··· DATA SECTION ···

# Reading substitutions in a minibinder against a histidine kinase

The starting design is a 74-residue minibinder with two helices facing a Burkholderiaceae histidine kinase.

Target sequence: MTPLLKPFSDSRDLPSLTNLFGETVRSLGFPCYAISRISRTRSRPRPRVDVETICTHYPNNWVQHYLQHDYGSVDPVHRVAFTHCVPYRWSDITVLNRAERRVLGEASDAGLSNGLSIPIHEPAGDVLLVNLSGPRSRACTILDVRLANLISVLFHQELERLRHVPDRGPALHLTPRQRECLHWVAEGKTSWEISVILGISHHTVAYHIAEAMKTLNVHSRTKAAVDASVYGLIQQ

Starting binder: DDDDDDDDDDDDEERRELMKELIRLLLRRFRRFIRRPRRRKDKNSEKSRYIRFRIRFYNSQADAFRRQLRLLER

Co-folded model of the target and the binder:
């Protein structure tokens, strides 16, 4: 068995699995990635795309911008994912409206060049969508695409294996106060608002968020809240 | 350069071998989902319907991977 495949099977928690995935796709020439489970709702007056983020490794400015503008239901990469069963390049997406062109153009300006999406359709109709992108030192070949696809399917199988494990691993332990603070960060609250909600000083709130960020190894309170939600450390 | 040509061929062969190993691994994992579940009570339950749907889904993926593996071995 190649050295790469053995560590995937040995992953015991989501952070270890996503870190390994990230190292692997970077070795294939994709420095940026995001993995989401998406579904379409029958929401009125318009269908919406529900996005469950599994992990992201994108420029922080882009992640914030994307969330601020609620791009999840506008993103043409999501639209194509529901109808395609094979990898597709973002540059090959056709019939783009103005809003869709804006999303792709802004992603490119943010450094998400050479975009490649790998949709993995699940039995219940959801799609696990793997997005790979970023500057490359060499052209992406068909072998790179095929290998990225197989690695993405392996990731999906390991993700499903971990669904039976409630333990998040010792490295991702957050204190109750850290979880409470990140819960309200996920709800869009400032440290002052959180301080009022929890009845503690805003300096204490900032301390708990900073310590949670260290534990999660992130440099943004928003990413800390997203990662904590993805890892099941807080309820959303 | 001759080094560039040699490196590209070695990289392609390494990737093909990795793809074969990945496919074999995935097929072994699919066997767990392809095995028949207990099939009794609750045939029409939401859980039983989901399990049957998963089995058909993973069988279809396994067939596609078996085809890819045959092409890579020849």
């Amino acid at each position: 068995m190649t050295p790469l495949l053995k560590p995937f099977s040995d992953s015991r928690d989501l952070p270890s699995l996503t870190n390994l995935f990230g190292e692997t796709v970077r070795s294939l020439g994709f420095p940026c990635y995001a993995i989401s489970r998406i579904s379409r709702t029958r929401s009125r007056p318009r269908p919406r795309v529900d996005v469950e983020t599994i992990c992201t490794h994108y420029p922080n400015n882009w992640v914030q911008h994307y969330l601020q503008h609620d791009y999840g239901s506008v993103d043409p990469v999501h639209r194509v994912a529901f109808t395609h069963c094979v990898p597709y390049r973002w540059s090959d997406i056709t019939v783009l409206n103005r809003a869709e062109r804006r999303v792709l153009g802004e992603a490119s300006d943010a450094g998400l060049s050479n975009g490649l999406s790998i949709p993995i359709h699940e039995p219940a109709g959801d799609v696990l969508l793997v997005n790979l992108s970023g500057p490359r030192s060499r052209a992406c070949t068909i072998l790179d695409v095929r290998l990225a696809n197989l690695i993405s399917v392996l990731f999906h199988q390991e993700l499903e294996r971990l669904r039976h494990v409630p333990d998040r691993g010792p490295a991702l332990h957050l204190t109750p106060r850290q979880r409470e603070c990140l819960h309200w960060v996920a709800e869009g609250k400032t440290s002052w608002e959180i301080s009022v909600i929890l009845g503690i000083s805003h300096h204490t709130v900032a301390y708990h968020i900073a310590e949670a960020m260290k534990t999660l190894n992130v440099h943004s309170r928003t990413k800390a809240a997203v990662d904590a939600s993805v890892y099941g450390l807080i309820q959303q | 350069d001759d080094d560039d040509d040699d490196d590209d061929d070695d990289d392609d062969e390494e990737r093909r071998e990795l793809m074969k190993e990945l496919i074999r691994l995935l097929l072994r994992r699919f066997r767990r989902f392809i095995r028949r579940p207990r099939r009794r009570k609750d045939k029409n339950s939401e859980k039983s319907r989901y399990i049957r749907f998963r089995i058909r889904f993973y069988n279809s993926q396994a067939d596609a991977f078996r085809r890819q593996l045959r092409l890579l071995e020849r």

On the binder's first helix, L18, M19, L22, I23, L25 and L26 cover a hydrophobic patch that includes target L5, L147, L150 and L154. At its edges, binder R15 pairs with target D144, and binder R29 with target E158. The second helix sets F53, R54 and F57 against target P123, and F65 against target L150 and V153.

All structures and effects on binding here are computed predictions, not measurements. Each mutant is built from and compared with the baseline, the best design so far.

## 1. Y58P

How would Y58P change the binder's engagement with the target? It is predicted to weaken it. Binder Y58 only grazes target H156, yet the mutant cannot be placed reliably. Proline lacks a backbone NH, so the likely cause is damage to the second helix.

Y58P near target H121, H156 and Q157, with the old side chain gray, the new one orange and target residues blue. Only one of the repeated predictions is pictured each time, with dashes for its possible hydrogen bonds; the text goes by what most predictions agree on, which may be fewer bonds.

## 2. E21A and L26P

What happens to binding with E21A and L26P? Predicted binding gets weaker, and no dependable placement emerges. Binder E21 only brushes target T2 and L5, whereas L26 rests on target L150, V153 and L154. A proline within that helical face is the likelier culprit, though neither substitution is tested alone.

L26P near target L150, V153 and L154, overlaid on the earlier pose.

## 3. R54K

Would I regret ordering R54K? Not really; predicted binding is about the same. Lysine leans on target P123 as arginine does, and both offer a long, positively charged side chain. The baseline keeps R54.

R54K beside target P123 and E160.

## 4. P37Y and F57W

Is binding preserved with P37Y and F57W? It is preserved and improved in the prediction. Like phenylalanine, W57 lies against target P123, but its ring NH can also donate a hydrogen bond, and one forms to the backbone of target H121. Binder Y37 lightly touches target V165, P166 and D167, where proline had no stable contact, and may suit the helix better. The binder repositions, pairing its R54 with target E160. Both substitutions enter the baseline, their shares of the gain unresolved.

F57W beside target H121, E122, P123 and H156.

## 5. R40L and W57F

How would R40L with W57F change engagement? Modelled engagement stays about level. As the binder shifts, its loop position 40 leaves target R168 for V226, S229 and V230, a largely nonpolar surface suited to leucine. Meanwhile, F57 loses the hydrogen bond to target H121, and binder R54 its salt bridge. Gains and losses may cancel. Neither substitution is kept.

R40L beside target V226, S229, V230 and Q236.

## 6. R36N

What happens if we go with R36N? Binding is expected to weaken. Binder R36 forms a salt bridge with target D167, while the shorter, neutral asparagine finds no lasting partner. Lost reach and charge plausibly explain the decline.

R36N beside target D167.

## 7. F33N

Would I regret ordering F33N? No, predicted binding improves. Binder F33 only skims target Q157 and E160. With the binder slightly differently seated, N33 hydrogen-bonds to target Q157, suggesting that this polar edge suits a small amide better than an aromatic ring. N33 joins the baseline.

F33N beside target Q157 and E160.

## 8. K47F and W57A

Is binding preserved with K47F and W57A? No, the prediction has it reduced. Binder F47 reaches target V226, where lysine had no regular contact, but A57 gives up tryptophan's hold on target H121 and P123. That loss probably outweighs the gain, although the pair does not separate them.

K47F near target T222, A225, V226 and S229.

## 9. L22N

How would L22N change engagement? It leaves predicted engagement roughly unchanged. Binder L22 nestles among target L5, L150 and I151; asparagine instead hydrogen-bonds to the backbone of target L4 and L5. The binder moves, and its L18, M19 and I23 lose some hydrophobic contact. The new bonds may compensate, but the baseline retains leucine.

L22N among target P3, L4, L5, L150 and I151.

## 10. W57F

···

WHAT TO DO: All lines in the listing above should be written out again exactly.

FINISHED EXERCISE:
# Reading substitutions in a minibinder against a histidine kinase

The starting design is a 74-residue minibinder with two helices facing a Burkholderiaceae histidine kinase.

Target sequence: MTPLLKPFSDSRDLPSLTNLFGETVRSLGFPCYAISRISRTRSRPRPRVDVETICTHYPNNWVQHYLQHDYGSVDPVHRVAFTHCVPYRWSDITVLNRAERRVLGEASDAGLSNGLSIPIHEPAGDVLLVNLSGPRSRACTILDVRLANLISVLFHQELERLRHVPDRGPALHLTPRQRECLHWVAEGKTSWEISVILGISHHTVAYHIAEAMKTLNVHSRTKAAVDASVYGLIQQ

Starting binder: DDDDDDDDDDDDEERRELMKELIRLLLRRFRRFIRRPRRRKDKNSEKSRYIRFRIRFYNSQADAFRRQLRLLER

Co-folded model of the target and the binder:
């Protein structure tokens, strides 16, 4: 068995699995990635795309911008994912409206060049969508695409294996106060608002968020809240 | 350069071998989902319907991977 495949099977928690995935796709020439489970709702007056983020490794400015503008239901990469069963390049997406062109153009300006999406359709109709992108030192070949696809399917199988494990691993332990603070960060609250909600000083709130960020190894309170939600450390 | 040509061929062969190993691994994992579940009570339950749907889904993926593996071995 190649050295790469053995560590995937040995992953015991989501952070270890996503870190390994990230190292692997970077070795294939994709420095940026995001993995989401998406579904379409029958929401009125318009269908919406529900996005469950599994992990992201994108420029922080882009992640914030994307969330601020609620791009999840506008993103043409999501639209194509529901109808395609094979990898597709973002540059090959056709019939783009103005809003869709804006999303792709802004992603490119943010450094998400050479975009490649790998949709993995699940039995219940959801799609696990793997997005790979970023500057490359060499052209992406068909072998790179095929290998990225197989690695993405392996990731999906390991993700499903971990669904039976409630333990998040010792490295991702957050204190109750850290979880409470990140819960309200996920709800869009400032440290002052959180301080009022929890009845503690805003300096204490900032301390708990900073310590949670260290534990999660992130440099943004928003990413800390997203990662904590993805890892099941807080309820959303 | 001759080094560039040699490196590209070695990289392609390494990737093909990795793809074969990945496919074999995935097929072994699919066997767990392809095995028949207990099939009794609750045939029409939401859980039983989901399990049957998963089995058909993973069988279809396994067939596609078996085809890819045959092409890579020849």
């Amino acid at each position: 068995m190649t050295p790469l495949l053995k560590p995937f099977s040995d992953s015991r928690d989501l952070p270890s699995l996503t870190n390994l995935f990230g190292e692997t796709v970077r070795s294939l020439g994709f420095p940026c990635y995001a993995i989401s489970r998406i579904s379409r709702t029958r929401s009125r007056p318009r269908p919406r795309v529900d996005v469950e983020t599994i992990c992201t490794h994108y420029p922080n400015n882009w992640v914030q911008h994307y969330l601020q503008h609620d791009y999840g239901s506008v993103d043409p990469v999501h639209r194509v994912a529901f109808t395609h069963c094979v990898p597709y390049r973002w540059s090959d997406i056709t019939v783009l409206n103005r809003a869709e062109r804006r999303v792709l153009g802004e992603a490119s300006d943010a450094g998400l060049s050479n975009g490649l999406s790998i949709p993995i359709h699940e039995p219940a109709g959801d799609v696990l969508l793997v997005n790979l992108s970023g500057p490359r030192s060499r052209a992406c070949t068909i072998l790179d695409v095929r290998l990225a696809n197989l690695i993405s399917v392996l990731f999906h199988q390991e993700l499903e294996r971990l669904r039976h494990v409630p333990d998040r691993g010792p490295a991702l332990h957050l204190t109750p106060r850290q979880r409470e603070c990140l819960h309200w960060v996920a709800e869009g609250k400032t440290s002052w608002e959180i301080s009022v909600i929890l009845g503690i000083s805003h300096h204490t709130v900032a301390y708990h968020i900073a310590e949670a960020m260290k534990t999660l190894n992130v440099h943004s309170r928003t990413k800390a809240a997203v990662d904590a939600s993805v890892y099941g450390l807080i309820q959303q | 350069d001759d080094d560039d040509d040699d490196d590209d061929d070695d990289d392609d062969e390494e990737r093909r071998e990795l793809m074969k190993e990945l496919i074999r691994l995935l097929l072994r994992r699919f066997r767990r989902f392809i095995r028949r579940p207990r099939r009794r009570k609750d045939k029409n339950s939401e859980k039983s319907r989901y399990i049957r749907f998963r089995i058909r889904f993973y069988n279809s993926q396994a067939d596609a991977f078996r085809r890819q593996l045959r092409l890579l071995e020849r």

On the binder's first helix, L18, M19, L22, I23, L25 and L26 cover a hydrophobic patch that includes target L5, L147, L150 and L154. At its edges, binder R15 pairs with target D144, and binder R29 with target E158. The second helix sets F53, R54 and F57 against target P123, and F65 against target L150 and V153.

All structures and effects on binding here are computed predictions, not measurements. Each mutant is built from and compared with the baseline, the best design so far.

## 1. Y58P

How would Y58P change the binder's engagement with the target? It is predicted to weaken it. Binder Y58 only grazes target H156, yet the mutant cannot be placed reliably. Proline lacks a backbone NH, so the likely cause is damage to the second helix.

Y58P near target H121, H156 and Q157, with the old side chain gray, the new one orange and target residues blue. Only one of the repeated predictions is pictured each time, with dashes for its possible hydrogen bonds; the text goes by what most predictions agree on, which may be fewer bonds.

## 2. E21A and L26P

What happens to binding with E21A and L26P? Predicted binding gets weaker, and no dependable placement emerges. Binder E21 only brushes target T2 and L5, whereas L26 rests on target L150, V153 and L154. A proline within that helical face is the likelier culprit, though neither substitution is tested alone.

L26P near target L150, V153 and L154, overlaid on the earlier pose.

## 3. R54K

Would I regret ordering R54K? Not really; predicted binding is about the same. Lysine leans on target P123 as arginine does, and both offer a long, positively charged side chain. The baseline keeps R54.

R54K beside target P123 and E160.

## 4. P37Y and F57W

Is binding preserved with P37Y and F57W? It is preserved and improved in the prediction. Like phenylalanine, W57 lies against target P123, but its ring NH can also donate a hydrogen bond, and one forms to the backbone of target H121. Binder Y37 lightly touches target V165, P166 and D167, where proline had no stable contact, and may suit the helix better. The binder repositions, pairing its R54 with target E160. Both substitutions enter the baseline, their shares of the gain unresolved.

F57W beside target H121, E122, P123 and H156.

## 5. R40L and W57F

How would R40L with W57F change engagement? Modelled engagement stays about level. As the binder shifts, its loop position 40 leaves target R168 for V226, S229 and V230, a largely nonpolar surface suited to leucine. Meanwhile, F57 loses the hydrogen bond to target H121, and binder R54 its salt bridge. Gains and losses may cancel. Neither substitution is kept.

R40L beside target V226, S229, V230 and Q236.

## 6. R36N

What happens if we go with R36N? Binding is expected to weaken. Binder R36 forms a salt bridge with target D167, while the shorter, neutral asparagine finds no lasting partner. Lost reach and charge plausibly explain the decline.

R36N beside target D167.

## 7. F33N

Would I regret ordering F33N? No, predicted binding improves. Binder F33 only skims target Q157 and E160. With the binder slightly differently seated, N33 hydrogen-bonds to target Q157, suggesting that this polar edge suits a small amide better than an aromatic ring. N33 joins the baseline.

F33N beside target Q157 and E160.

## 8. K47F and W57A

Is binding preserved with K47F and W57A? No, the prediction has it reduced. Binder F47 reaches target V226, where lysine had no regular contact, but A57 gives up tryptophan's hold on target H121 and P123. That loss probably outweighs the gain, although the pair does not separate them.

K47F near target T222, A225, V226 and S229.

## 9. L22N

How would L22N change engagement? It leaves predicted engagement roughly unchanged. Binder L22 nestles among target L5, L150 and I151; asparagine instead hydrogen-bonds to the backbone of target L4 and L5. The binder moves, and its L18, M19 and I23 lose some hydrophobic contact. The new bonds may compensate, but the baseline retains leucine.

L22N among target P3, L4, L5, L150 and I151.

## 10. W57F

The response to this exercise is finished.